◆ WORK INSTRUCTIONS
Number of lines below with the word "CsgB": give it and nothing more.

◆ SOURCE RECORDS
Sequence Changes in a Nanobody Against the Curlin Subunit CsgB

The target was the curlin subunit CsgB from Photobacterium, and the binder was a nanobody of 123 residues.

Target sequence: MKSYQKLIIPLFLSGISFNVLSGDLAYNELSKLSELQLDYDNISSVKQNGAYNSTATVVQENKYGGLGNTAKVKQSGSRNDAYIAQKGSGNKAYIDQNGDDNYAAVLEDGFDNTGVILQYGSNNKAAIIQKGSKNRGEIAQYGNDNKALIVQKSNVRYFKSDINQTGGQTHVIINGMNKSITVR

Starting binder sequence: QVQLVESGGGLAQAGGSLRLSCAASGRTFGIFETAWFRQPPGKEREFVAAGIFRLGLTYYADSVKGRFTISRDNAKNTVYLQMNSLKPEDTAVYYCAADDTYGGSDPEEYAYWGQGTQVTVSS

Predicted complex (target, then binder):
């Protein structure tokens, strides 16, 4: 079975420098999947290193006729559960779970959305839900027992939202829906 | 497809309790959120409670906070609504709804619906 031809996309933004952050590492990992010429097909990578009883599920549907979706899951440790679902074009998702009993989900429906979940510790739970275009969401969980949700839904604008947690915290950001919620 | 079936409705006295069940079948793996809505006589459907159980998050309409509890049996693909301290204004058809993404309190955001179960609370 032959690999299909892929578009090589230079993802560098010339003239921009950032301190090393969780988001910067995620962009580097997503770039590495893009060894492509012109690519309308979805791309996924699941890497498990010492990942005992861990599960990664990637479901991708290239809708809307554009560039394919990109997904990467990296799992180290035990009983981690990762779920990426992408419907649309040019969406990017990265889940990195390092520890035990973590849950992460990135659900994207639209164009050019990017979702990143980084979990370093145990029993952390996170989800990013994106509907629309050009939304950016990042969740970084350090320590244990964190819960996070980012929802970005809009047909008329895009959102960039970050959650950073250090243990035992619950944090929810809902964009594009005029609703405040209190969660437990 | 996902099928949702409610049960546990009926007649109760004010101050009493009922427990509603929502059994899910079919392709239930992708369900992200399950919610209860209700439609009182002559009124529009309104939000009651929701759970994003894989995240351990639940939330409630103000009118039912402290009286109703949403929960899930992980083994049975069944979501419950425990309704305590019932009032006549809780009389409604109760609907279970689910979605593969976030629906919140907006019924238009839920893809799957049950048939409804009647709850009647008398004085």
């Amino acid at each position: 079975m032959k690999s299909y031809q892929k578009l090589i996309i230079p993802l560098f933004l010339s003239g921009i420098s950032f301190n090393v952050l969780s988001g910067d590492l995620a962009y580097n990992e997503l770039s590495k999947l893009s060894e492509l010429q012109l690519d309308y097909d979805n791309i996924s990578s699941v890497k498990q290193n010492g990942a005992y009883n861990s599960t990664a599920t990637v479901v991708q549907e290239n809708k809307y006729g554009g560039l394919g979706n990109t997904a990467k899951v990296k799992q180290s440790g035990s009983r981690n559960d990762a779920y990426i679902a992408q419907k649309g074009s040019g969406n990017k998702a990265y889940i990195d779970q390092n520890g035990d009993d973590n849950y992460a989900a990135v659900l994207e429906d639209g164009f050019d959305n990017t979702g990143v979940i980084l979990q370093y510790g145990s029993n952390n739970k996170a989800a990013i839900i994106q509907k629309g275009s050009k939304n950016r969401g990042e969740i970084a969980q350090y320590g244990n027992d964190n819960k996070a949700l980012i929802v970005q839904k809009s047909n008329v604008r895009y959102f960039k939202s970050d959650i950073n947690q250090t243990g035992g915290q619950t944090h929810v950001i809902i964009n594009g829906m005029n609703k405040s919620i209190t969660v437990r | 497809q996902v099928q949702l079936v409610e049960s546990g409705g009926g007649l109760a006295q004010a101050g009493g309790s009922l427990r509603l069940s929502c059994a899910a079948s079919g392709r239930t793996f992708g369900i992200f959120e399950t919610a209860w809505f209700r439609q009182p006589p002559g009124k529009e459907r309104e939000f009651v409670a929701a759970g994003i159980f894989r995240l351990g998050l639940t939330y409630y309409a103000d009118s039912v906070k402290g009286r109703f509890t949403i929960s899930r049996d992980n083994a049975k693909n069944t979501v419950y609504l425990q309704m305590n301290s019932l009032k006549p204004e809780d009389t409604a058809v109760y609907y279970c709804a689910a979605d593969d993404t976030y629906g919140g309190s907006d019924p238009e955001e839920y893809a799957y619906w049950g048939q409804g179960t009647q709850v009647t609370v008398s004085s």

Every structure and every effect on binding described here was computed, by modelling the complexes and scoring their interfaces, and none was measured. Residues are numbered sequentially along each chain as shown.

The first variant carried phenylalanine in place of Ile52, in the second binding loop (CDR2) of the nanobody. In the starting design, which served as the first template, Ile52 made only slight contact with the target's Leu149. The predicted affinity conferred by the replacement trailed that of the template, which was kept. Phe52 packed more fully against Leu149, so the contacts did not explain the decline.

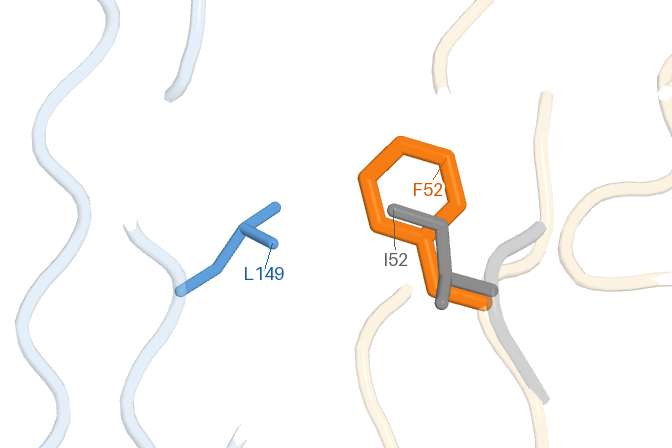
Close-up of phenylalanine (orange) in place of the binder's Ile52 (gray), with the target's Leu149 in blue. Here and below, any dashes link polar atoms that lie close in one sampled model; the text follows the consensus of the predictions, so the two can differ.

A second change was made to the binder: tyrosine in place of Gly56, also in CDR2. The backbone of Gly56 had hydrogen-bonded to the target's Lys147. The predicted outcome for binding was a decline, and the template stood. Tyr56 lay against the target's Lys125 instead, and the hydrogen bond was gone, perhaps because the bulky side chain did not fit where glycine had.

◆ YOUR SOLUTION
2